The year 2010 is poised to be the year of index annuity regulation. Market watchers are predicting suitability standards will pressure the industry into a compliance and supervisory model similar to that used in the securities industry.
But such speculation requires clear understanding of past and present.
In the past, the Securities and Exchange Commission created Rule 151 as a Safe Harbor for index annuities.
Although a SEC decision regarding actual regulation of index annuities has been promised, it is doubtful this will happen in 2008. Though possible, changing position would require overturning multiple legal decisions and ignoring Safe Harbor Rule 151. It is more likely the SEC will clarify language in Rule 151. (See first chart.)
Rule 151 and court decisions interpreting the Rule specifically allow expenses (surrender charges) to be subtracted from annuity value. Additional restrictions on deductible expenses from index annuities may be applicable by 2010.
One version of the new approach is to use the 10/10 rule (the annuity should have no more than a 10% surrender charge in year one and no more than 10 years of declining surrender charges.) Non-forfeiture rules dictate these requirements which vary by state, but usually follow the model developed by National Association of Insurance Commissioners.

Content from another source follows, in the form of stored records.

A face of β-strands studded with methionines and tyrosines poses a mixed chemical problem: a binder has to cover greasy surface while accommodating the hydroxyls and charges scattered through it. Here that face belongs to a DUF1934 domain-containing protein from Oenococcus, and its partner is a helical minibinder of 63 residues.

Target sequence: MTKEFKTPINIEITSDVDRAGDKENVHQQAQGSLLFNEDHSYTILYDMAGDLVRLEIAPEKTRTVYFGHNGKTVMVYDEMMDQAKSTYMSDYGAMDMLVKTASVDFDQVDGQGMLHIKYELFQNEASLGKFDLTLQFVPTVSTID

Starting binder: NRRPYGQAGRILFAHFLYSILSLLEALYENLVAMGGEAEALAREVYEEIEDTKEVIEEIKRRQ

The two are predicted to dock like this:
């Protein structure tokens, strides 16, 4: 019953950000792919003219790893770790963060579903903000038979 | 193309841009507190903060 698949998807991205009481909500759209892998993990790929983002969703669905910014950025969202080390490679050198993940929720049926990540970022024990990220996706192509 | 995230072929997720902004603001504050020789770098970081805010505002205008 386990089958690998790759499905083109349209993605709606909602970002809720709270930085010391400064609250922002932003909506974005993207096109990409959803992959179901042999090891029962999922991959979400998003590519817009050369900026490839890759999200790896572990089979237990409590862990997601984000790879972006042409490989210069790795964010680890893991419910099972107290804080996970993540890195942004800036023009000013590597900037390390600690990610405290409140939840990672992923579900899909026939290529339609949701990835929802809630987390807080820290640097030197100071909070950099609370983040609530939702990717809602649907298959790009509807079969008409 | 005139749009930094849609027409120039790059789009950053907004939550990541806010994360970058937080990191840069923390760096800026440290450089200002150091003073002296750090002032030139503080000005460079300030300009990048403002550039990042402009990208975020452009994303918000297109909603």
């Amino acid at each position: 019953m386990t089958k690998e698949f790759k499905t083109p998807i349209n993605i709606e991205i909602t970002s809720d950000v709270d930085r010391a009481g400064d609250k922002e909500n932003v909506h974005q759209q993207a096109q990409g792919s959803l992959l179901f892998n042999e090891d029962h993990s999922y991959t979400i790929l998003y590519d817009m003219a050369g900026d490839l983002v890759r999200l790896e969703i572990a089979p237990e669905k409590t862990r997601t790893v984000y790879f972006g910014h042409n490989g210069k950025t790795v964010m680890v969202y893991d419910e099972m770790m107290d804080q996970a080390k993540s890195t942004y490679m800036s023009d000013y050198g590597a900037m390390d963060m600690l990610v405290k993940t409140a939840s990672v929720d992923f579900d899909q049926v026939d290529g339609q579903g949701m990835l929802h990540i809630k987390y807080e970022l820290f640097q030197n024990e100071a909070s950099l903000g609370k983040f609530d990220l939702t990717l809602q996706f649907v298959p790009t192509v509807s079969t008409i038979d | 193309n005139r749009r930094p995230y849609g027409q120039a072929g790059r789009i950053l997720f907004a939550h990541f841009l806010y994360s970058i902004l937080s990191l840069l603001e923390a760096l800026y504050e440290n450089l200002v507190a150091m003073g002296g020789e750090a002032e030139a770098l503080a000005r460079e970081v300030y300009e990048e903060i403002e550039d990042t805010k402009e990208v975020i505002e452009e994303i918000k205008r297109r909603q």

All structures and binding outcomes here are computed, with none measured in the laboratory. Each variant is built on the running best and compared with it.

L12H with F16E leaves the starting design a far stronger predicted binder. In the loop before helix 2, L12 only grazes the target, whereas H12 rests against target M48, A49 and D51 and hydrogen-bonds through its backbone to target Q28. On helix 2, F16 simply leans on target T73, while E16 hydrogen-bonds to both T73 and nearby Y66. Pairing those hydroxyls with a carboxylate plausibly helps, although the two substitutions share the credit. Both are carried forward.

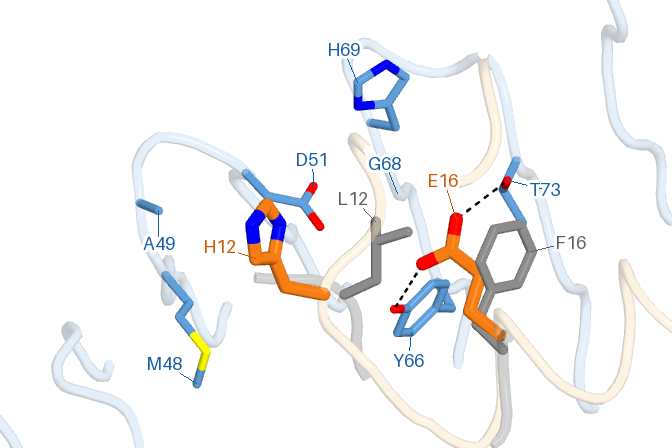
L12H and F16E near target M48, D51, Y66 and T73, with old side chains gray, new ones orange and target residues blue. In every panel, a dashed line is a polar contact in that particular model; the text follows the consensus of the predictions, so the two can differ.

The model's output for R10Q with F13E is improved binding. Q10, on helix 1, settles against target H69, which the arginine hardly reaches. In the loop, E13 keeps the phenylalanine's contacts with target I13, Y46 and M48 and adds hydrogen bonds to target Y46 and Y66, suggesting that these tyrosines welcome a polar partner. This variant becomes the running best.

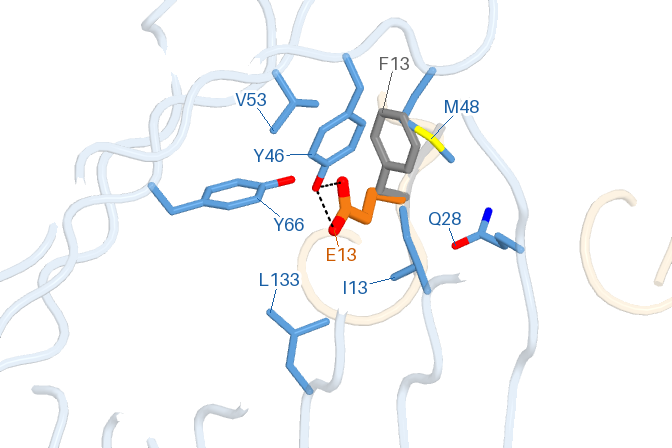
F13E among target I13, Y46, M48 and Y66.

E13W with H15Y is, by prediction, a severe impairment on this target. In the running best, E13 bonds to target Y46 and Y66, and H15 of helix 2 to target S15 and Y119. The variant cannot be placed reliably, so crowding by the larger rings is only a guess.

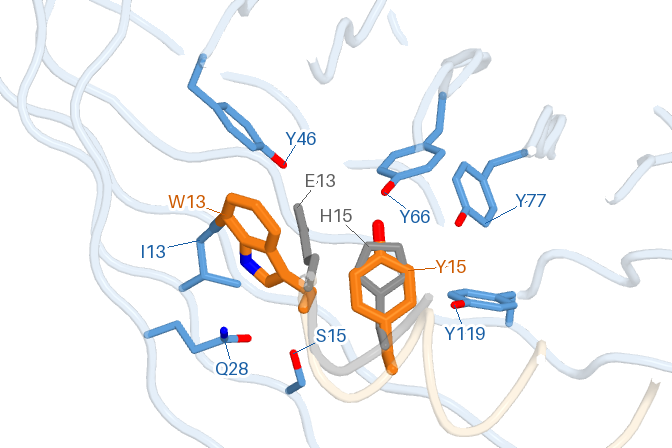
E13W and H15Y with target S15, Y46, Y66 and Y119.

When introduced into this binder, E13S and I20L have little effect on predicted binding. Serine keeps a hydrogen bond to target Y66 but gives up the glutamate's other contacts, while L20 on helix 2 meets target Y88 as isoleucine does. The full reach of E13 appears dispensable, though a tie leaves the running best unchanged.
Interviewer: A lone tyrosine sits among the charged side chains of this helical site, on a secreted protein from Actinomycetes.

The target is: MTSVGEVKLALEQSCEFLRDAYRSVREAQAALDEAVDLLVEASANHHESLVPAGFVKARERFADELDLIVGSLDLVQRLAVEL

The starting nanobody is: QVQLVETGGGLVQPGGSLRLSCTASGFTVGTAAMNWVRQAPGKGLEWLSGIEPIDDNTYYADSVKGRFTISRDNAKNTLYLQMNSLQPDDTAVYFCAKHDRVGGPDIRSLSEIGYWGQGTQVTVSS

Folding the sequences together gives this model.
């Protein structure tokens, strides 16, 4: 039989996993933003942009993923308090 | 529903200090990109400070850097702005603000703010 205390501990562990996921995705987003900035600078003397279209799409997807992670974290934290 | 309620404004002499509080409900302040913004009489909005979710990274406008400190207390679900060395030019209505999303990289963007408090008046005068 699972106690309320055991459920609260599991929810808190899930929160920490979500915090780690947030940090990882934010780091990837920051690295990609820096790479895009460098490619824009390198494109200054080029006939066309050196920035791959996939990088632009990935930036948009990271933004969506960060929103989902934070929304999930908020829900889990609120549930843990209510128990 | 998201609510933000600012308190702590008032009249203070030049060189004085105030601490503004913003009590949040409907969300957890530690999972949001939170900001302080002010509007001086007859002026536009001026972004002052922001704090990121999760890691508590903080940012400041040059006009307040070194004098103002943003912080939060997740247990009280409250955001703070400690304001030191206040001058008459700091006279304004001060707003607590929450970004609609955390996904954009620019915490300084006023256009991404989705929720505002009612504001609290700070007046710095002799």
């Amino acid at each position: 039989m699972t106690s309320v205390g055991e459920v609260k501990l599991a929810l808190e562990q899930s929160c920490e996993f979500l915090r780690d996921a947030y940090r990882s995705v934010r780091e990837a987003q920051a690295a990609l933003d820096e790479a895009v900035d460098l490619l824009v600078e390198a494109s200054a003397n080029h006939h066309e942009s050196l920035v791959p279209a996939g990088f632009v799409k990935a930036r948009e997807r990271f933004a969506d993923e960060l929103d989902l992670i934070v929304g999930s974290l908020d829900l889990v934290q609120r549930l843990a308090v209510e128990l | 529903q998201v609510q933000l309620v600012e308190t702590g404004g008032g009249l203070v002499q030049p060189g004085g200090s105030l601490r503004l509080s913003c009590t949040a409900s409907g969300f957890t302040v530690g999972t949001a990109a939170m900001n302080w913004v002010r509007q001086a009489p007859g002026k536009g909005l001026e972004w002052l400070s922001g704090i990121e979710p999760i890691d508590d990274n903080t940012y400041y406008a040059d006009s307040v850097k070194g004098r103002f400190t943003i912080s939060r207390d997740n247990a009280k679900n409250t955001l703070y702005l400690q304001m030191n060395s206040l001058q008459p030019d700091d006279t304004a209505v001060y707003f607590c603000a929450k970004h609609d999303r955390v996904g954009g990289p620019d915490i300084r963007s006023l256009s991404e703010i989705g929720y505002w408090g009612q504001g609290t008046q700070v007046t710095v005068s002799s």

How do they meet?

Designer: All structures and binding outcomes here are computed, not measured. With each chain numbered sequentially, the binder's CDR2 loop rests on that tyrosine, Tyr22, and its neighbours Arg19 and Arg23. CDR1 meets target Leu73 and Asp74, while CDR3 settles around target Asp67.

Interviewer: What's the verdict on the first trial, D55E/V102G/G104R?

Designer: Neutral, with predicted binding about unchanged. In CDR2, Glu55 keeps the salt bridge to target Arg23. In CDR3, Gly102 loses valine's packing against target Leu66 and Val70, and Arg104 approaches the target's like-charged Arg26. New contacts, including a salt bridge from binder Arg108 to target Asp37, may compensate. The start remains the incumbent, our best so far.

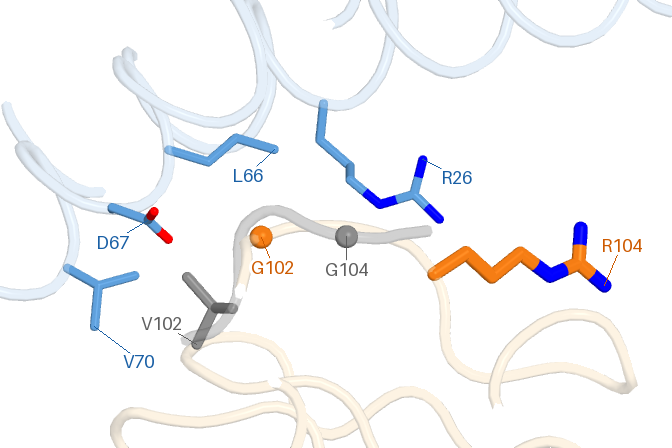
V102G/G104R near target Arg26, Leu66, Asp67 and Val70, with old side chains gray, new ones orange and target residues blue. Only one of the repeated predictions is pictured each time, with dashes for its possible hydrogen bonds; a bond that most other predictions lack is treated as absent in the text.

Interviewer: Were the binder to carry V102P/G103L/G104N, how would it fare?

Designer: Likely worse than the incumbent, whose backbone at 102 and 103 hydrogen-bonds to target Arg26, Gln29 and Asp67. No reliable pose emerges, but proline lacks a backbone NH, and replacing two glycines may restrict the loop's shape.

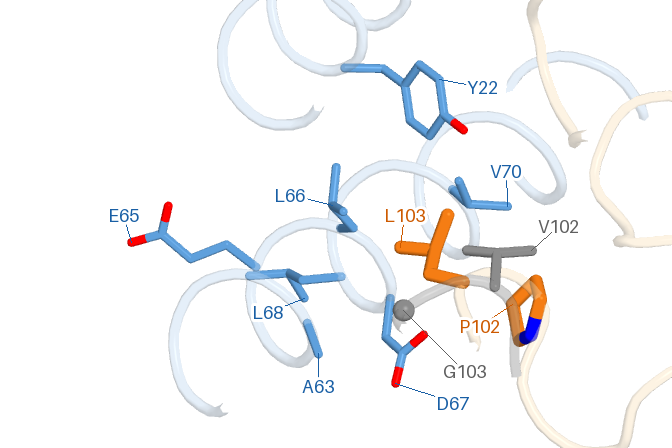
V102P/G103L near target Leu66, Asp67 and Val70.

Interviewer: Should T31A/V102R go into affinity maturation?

Prohibitions from marketing an annuity “primarily” as an “investment” may also see clarification. Currently, the word “primarily” is an undefined term, and can be confusing when applied to sales practices. “Primarily” implies that marketing literature and sales presentations are weighted heavily toward “investment” objectives. Meanwhile, court decisions interpret “investments” as necessarily encompassing growth and risk.
Complicating matters is that producers may discuss potential growth based on a formula linked to an external index. However, such selling points must be balanced with discussion of guarantees of principal and credited interest in the index annuity. Consumers must be helped to understand they are not purchasing actual stock of companies in the index.
If economists’ predictions of prolonged flat to moderate market growth prove out, the tendency to promise high returns may be curbed naturally. Instead of double-digit index returns, producers will highlight single-digit cap rates and preservation of principal during periods of zero interest.
This will be aided by the fact that, whether the market is up or down, the index annuity can not return below 0%; hence, it has no market risks.
Significantly, a federal district court decision has interpreted that “market risk” does not mean a client could have received a higher return with a different product. So, it is critical for the industry to emphasize traditional the index annuity’s insurance aspects such as guarantees and safety of principal and interest once credited.
Even if the states maintain regulation of index annuities, changes are coming. Currently, the Iowa Division of Insurance is promoting a pilot program with certain volunteer annuity carriers. The carriers agreed to use the NAIC disclosure model to unify annuity disclosures. Clear and concise disclosures are a key to future regulation.
In addition, Wisconsin Insurance Commissioner Sean Dilweg has said the state is preparing to require supervision of all annuity sales to coordinate with NASD Rule 3010. The state is also planning to work with NAIC’s new Suitability of Annuity Sales Working Group to review abusive sales tactics and develop supervisory standards for national adoption.
Supervision of index annuities may be the greatest change ahead for the industry. Unlike the securities industry, though, the product manufacturers and producers are significantly responsible for suitability. Also, the industry has no Office of Supervisory Jurisdiction (OSJ) or Financial Industry Regulatory Authority (FINRA, aka NASD) to supervise and regulate producers.
This is not to say the existing securities industry should supervise index annuities. (Some equate such a proposal to being like fixing a flat tire with a wagon wheel.)
Instead, a newly created compliance level of supervision between the general agent (or insurance marketing organization) and the carrier may curb abusive practices. Such a market guidance organization (MGO) would facilitate the compliance and suitability training of producers.
The MGO would also review index annuity business, and supervise producers to teach needs-based selling and compliant sale techniques. In addition, it would review marketing programs, seminar presentations, direct mail leads and performs audits. Producers would receive continuing education tailored to index annuities and compliant business practices. And the MGO would audit the IMO and supports compliant marketing initiatives.
In short, the MGO may be the wave of the future for the index annuity industry.